PROBLEM TO SOLVE
You are asked to write out the full listing exactly as it stands.

DATA FOR ANALYSIS

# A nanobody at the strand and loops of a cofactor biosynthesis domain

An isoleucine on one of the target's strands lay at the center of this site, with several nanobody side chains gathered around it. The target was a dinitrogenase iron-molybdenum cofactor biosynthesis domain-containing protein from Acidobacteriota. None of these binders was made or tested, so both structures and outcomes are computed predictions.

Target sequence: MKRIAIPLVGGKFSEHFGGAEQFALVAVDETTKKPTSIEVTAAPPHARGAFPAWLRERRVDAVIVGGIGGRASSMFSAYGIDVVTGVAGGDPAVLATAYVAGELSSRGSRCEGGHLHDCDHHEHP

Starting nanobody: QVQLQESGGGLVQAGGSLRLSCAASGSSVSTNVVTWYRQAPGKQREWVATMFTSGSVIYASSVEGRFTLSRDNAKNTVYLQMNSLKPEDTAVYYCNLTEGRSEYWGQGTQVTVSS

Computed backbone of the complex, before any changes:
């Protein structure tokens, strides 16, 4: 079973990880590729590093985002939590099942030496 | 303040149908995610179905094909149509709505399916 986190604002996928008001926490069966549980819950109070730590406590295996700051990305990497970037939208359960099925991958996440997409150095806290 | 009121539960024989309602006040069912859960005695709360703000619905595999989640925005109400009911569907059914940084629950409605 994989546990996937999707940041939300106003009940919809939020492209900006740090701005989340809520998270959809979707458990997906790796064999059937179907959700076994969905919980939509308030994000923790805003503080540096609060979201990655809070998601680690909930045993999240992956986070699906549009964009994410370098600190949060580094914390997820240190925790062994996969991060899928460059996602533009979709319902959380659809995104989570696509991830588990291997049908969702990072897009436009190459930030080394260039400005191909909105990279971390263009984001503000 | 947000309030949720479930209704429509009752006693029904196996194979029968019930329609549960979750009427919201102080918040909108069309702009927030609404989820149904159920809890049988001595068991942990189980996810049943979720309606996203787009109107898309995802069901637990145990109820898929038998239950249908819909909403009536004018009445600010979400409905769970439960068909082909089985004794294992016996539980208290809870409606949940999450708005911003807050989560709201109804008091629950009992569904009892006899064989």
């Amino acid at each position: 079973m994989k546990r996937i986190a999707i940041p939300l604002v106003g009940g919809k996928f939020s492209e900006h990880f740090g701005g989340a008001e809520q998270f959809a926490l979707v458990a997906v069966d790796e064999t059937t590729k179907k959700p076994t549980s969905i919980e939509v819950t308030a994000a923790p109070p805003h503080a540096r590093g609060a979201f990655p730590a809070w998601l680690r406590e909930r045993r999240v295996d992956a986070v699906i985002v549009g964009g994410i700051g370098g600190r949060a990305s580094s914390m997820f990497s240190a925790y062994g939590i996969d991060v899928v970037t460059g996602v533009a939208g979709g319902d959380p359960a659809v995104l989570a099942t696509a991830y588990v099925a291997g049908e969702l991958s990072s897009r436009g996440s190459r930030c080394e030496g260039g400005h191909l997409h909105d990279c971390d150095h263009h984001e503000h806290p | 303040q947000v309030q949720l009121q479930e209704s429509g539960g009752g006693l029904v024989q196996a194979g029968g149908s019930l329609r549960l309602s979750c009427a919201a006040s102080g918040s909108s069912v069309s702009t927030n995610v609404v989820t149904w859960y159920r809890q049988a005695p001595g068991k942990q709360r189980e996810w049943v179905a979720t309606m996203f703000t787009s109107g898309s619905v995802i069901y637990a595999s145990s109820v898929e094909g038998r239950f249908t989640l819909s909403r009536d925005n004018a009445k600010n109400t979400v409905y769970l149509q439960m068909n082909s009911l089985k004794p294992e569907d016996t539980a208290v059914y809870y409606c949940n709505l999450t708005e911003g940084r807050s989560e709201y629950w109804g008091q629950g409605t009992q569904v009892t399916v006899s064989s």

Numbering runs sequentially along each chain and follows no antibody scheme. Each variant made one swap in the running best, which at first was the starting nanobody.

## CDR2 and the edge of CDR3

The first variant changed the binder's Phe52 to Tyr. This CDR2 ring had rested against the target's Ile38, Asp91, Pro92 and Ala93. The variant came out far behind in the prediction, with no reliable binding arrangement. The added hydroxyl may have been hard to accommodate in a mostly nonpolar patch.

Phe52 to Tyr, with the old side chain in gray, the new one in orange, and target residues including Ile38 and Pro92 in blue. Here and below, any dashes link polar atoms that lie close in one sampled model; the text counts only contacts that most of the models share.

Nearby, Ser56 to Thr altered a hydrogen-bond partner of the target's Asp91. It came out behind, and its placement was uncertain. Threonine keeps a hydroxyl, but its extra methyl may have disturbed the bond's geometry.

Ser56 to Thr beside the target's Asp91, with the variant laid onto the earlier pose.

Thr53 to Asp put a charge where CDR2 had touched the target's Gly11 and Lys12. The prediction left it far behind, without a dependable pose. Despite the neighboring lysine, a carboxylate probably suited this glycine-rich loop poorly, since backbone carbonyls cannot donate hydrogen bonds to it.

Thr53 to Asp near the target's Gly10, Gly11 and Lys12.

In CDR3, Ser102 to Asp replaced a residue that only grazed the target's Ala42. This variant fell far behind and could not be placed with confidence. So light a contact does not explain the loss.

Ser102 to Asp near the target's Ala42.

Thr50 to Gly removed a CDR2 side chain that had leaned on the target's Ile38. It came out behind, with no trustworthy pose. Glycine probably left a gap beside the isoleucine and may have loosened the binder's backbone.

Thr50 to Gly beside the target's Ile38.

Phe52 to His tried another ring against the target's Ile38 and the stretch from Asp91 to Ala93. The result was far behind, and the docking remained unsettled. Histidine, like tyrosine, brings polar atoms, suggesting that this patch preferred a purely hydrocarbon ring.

RESULT BELOW
# A nanobody at the strand and loops of a cofactor biosynthesis domain

An isoleucine on one of the target's strands lay at the center of this site, with several nanobody side chains gathered around it. The target was a dinitrogenase iron-molybdenum cofactor biosynthesis domain-containing protein from Acidobacteriota. None of these binders was made or tested, so both structures and outcomes are computed predictions.

Target sequence: MKRIAIPLVGGKFSEHFGGAEQFALVAVDETTKKPTSIEVTAAPPHARGAFPAWLRERRVDAVIVGGIGGRASSMFSAYGIDVVTGVAGGDPAVLATAYVAGELSSRGSRCEGGHLHDCDHHEHP

Starting nanobody: QVQLQESGGGLVQAGGSLRLSCAASGSSVSTNVVTWYRQAPGKQREWVATMFTSGSVIYASSVEGRFTLSRDNAKNTVYLQMNSLKPEDTAVYYCNLTEGRSEYWGQGTQVTVSS

Computed backbone of the complex, before any changes:
């Protein structure tokens, strides 16, 4: 079973990880590729590093985002939590099942030496 | 303040149908995610179905094909149509709505399916 986190604002996928008001926490069966549980819950109070730590406590295996700051990305990497970037939208359960099925991958996440997409150095806290 | 009121539960024989309602006040069912859960005695709360703000619905595999989640925005109400009911569907059914940084629950409605 994989546990996937999707940041939300106003009940919809939020492209900006740090701005989340809520998270959809979707458990997906790796064999059937179907959700076994969905919980939509308030994000923790805003503080540096609060979201990655809070998601680690909930045993999240992956986070699906549009964009994410370098600190949060580094914390997820240190925790062994996969991060899928460059996602533009979709319902959380659809995104989570696509991830588990291997049908969702990072897009436009190459930030080394260039400005191909909105990279971390263009984001503000 | 947000309030949720479930209704429509009752006693029904196996194979029968019930329609549960979750009427919201102080918040909108069309702009927030609404989820149904159920809890049988001595068991942990189980996810049943979720309606996203787009109107898309995802069901637990145990109820898929038998239950249908819909909403009536004018009445600010979400409905769970439960068909082909089985004794294992016996539980208290809870409606949940999450708005911003807050989560709201109804008091629950009992569904009892006899064989």
């Amino acid at each position: 079973m994989k546990r996937i986190a999707i940041p939300l604002v106003g009940g919809k996928f939020s492209e900006h990880f740090g701005g989340a008001e809520q998270f959809a926490l979707v458990a997906v069966d790796e064999t059937t590729k179907k959700p076994t549980s969905i919980e939509v819950t308030a994000a923790p109070p805003h503080a540096r590093g609060a979201f990655p730590a809070w998601l680690r406590e909930r045993r999240v295996d992956a986070v699906i985002v549009g964009g994410i700051g370098g600190r949060a990305s580094s914390m997820f990497s240190a925790y062994g939590i996969d991060v899928v970037t460059g996602v533009a939208g979709g319902d959380p359960a659809v995104l989570a099942t696509a991830y588990v099925a291997g049908e969702l991958s990072s897009r436009g996440s190459r930030c080394e030496g260039g400005h191909l997409h909105d990279c971390d150095h263009h984001e503000h806290p | 303040q947000v309030q949720l009121q479930e209704s429509g539960g009752g006693l029904v024989q196996a194979g029968g149908s019930l329609r549960l309602s979750c009427a919201a006040s102080g918040s909108s069912v069309s702009t927030n995610v609404v989820t149904w859960y159920r809890q049988a005695p001595g068991k942990q709360r189980e996810w049943v179905a979720t309606m996203f703000t787009s109107g898309s619905v995802i069901y637990a595999s145990s109820v898929e094909g038998r239950f249908t989640l819909s909403r009536d925005n004018a009445k600010n109400t979400v409905y769970l149509q439960m068909n082909s009911l089985k004794p294992e569907d016996t539980a208290v059914y809870y409606c949940n709505l999450t708005e911003g940084r807050s989560e709201y629950w109804g008091q629950g409605t009992q569904v009892t399916v006899s064989s």

Numbering runs sequentially along each chain and follows no antibody scheme. Each variant made one swap in the running best, which at first was the starting nanobody.

## CDR2 and the edge of CDR3

The first variant changed the binder's Phe52 to Tyr. This CDR2 ring had rested against the target's Ile38, Asp91, Pro92 and Ala93. The variant came out far behind in the prediction, with no reliable binding arrangement. The added hydroxyl may have been hard to accommodate in a mostly nonpolar patch.

Phe52 to Tyr, with the old side chain in gray, the new one in orange, and target residues including Ile38 and Pro92 in blue. Here and below, any dashes link polar atoms that lie close in one sampled model; the text counts only contacts that most of the models share.

Nearby, Ser56 to Thr altered a hydrogen-bond partner of the target's Asp91. It came out behind, and its placement was uncertain. Threonine keeps a hydroxyl, but its extra methyl may have disturbed the bond's geometry.

Ser56 to Thr beside the target's Asp91, with the variant laid onto the earlier pose.

Thr53 to Asp put a charge where CDR2 had touched the target's Gly11 and Lys12. The prediction left it far behind, without a dependable pose. Despite the neighboring lysine, a carboxylate probably suited this glycine-rich loop poorly, since backbone carbonyls cannot donate hydrogen bonds to it.

Thr53 to Asp near the target's Gly10, Gly11 and Lys12.

In CDR3, Ser102 to Asp replaced a residue that only grazed the target's Ala42. This variant fell far behind and could not be placed with confidence. So light a contact does not explain the loss.

Ser102 to Asp near the target's Ala42.

Thr50 to Gly removed a CDR2 side chain that had leaned on the target's Ile38. It came out behind, with no trustworthy pose. Glycine probably left a gap beside the isoleucine and may have loosened the binder's backbone.

Thr50 to Gly beside the target's Ile38.

Phe52 to His tried another ring against the target's Ile38 and the stretch from Asp91 to Ala93. The result was far behind, and the docking remained unsettled. Histidine, like tyrosine, brings polar atoms, suggesting that this patch preferred a purely hydrocarbon ring.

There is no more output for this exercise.